WHAT IS REQUIRED
Check every line of the entries for "nanobody", and copy the lines that hold it.

Source records
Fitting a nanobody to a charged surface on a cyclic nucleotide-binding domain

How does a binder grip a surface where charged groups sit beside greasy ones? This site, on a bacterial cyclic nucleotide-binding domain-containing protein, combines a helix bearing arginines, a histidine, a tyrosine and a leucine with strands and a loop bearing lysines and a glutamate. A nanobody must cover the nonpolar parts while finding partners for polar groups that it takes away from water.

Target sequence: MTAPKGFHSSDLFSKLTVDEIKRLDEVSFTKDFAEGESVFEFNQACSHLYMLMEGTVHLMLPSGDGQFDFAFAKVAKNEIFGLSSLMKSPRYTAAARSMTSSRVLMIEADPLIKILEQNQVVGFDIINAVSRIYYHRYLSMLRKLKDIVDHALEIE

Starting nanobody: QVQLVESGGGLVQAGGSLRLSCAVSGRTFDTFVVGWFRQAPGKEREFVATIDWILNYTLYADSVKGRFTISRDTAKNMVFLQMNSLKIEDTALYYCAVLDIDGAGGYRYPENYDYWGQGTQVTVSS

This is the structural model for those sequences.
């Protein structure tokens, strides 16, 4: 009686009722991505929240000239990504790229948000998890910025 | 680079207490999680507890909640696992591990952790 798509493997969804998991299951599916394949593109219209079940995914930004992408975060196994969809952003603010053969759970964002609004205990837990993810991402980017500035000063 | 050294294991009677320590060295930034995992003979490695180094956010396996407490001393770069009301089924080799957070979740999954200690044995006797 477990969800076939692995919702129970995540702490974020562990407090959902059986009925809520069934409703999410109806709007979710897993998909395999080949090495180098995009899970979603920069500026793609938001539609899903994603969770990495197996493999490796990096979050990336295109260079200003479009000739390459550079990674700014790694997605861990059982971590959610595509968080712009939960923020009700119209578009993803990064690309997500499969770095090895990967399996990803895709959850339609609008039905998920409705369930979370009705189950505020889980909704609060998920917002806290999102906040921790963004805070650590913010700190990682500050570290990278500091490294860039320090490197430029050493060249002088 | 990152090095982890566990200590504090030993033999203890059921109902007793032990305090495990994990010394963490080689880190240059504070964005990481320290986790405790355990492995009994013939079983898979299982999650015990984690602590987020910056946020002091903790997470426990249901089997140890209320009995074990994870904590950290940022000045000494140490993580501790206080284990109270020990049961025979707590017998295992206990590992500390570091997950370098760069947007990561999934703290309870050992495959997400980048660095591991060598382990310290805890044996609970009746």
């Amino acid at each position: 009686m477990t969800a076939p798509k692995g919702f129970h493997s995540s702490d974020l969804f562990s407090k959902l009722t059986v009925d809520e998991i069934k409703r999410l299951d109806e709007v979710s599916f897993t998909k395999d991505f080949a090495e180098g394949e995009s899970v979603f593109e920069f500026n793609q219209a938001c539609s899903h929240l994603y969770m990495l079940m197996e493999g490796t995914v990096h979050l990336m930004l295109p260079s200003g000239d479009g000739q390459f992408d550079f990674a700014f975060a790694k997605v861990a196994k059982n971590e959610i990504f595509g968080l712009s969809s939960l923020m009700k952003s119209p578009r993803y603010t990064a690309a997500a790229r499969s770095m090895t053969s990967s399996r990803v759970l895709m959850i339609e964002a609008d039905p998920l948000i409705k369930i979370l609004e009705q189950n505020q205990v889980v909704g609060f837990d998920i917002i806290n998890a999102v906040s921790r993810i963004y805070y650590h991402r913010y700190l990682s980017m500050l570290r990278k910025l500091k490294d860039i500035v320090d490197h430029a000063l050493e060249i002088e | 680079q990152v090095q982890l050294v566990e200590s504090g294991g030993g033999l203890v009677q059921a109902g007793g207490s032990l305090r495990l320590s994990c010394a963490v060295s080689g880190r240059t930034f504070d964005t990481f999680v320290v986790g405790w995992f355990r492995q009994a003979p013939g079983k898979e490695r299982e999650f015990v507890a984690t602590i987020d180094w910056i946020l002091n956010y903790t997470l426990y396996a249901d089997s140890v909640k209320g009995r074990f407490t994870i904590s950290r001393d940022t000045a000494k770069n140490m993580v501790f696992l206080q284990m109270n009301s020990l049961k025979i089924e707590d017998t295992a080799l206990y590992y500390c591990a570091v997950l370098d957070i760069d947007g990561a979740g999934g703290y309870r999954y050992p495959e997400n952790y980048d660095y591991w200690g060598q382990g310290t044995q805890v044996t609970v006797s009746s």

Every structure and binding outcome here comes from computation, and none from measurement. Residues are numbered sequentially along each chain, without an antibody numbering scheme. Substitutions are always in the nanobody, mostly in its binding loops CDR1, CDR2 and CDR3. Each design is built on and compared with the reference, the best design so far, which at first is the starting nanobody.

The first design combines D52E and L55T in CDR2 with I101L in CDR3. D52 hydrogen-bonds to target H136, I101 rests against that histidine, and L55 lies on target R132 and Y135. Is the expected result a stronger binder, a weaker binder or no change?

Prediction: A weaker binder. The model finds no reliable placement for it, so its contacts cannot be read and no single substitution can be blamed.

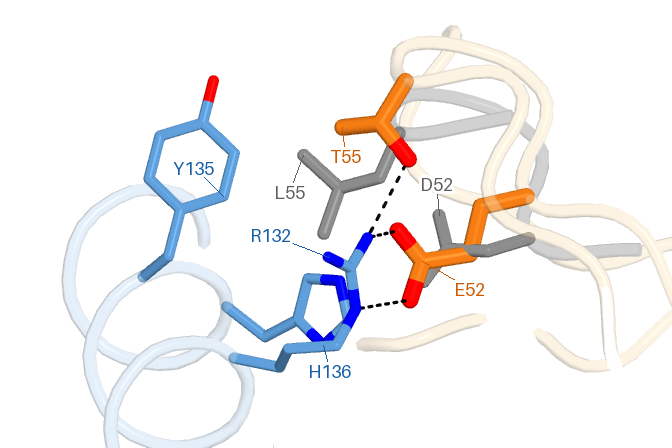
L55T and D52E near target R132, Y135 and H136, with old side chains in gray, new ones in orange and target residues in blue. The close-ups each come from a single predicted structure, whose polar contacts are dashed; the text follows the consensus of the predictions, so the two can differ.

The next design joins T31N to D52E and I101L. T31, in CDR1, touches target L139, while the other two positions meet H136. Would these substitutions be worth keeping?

RESPONSE TO THE TASK
Fitting a nanobody to a charged surface on a cyclic nucleotide-binding domain
How does a binder grip a surface where charged groups sit beside greasy ones? This site, on a bacterial cyclic nucleotide-binding domain-containing protein, combines a helix bearing arginines, a histidine, a tyrosine and a leucine with strands and a loop bearing lysines and a glutamate. A nanobody must cover the nonpolar parts while finding partners for polar groups that it takes away from water.
Starting nanobody: QVQLVESGGGLVQAGGSLRLSCAVSGRTFDTFVVGWFRQAPGKEREFVATIDWILNYTLYADSVKGRFTISRDTAKNMVFLQMNSLKIEDTALYYCAVLDIDGAGGYRYPENYDYWGQGTQVTVSS
Every structure and binding outcome here comes from computation, and none from measurement. Residues are numbered sequentially along each chain, without an antibody numbering scheme. Substitutions are always in the nanobody, mostly in its binding loops CDR1, CDR2 and CDR3. Each design is built on and compared with the reference, the best design so far, which at first is the starting nanobody.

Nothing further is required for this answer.